Oba and Okada (2008) suggested that soils should be stored at 10°C for less than 3 wk, but not at cool temperatures below 4°C. Lazarova et al. (2004) stored soil samples at 4°C until nematode extraction. Hunt and De Ley (1996) mentioned that soils could be stored at 5–10°C for a few weeks without serious problems, although it would be far better to extract the nematodes as soon as possible after soil sampling. These authors commonly recommended soil storage at cool, but not freezing, temperatures. In the present study, nematode density and diversity did not change significantly during 14 d of storage compared to their initial states, irrespective of storage temperature. However, populations tended to change in all three soils stored at 20°C. Considering also that populations declined in NIA and HOK soils after 28 d of storage at 5°C, a storage temperature of 10°C may be more acceptable than other temperatures.

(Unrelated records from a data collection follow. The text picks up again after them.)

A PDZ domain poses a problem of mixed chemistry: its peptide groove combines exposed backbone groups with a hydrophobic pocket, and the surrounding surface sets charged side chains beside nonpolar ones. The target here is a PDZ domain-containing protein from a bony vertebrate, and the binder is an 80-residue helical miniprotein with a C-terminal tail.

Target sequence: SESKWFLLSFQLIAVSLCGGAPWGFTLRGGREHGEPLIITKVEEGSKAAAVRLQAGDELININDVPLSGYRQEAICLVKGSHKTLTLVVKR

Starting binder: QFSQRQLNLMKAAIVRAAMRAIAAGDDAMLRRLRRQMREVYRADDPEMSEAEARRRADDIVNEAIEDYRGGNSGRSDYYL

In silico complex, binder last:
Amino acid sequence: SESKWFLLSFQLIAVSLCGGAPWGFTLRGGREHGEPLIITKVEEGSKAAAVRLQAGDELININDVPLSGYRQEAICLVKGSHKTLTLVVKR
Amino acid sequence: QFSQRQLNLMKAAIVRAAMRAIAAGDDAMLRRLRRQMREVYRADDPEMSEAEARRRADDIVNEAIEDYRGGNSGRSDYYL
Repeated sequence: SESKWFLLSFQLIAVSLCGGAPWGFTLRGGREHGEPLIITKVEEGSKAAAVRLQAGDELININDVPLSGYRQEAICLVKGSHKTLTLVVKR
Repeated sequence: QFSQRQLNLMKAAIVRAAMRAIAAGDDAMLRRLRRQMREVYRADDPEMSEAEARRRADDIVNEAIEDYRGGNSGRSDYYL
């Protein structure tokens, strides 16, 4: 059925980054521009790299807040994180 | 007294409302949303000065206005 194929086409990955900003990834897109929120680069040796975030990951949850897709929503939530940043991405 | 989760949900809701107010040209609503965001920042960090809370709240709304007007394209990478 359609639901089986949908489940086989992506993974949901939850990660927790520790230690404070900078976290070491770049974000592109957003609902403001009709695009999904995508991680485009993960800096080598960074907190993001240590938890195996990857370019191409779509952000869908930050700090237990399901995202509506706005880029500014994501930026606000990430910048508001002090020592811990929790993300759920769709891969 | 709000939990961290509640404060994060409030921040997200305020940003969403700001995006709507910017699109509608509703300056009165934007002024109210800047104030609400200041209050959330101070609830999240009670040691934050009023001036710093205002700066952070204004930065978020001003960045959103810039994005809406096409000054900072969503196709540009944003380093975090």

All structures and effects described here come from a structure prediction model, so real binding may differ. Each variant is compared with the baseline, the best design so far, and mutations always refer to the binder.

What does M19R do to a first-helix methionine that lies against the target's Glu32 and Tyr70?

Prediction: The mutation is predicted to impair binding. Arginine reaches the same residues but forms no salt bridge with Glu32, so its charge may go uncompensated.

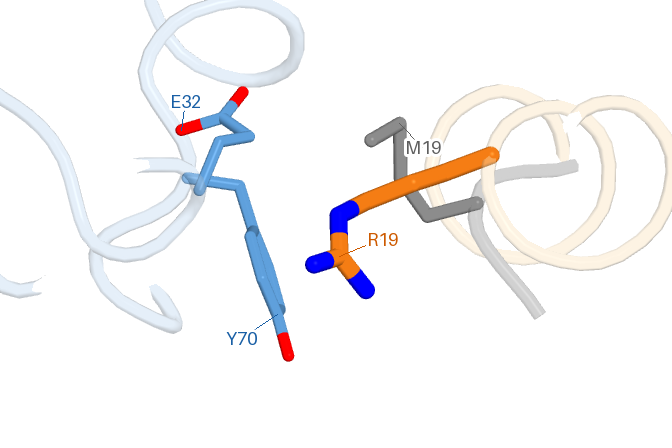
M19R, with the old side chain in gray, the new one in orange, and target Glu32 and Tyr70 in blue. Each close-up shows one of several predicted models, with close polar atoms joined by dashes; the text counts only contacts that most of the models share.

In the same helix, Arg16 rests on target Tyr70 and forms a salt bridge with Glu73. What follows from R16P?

In conclusion, we suggest that soils collected in the cool-temperate zone, such as in this study, can be stored for 2 wk at 5-20°C, and most desirably at 10°C. It should be noted that the present study used only andosol, which is common in Japan but not globally; thus, further study is needed on other soil types.
Recently, nematode DNA was extracted from soils that were compressed until the bodies of the nematodes burst (Goto et al., 2009). They succeeded in estimating the densities of Heterodera glycines in the soils by real-time PCR with the DNA extracted. The quantity and quality of the DNA template of Pratylenchus penetrans were not affected by soil storage for months at room temperature after air-drying of the soils (Sato et al., 2010). Air-drying followed by compaction may be an alternative method of storage for community analysis of nematodes on a molecular basis. However, further studies are needed to assess the applicability of this method to other species and assemblages of nematodes. Until then, soil storage at approximately 5–10°C may continue to be a better way to preserve the structure of nematode communities.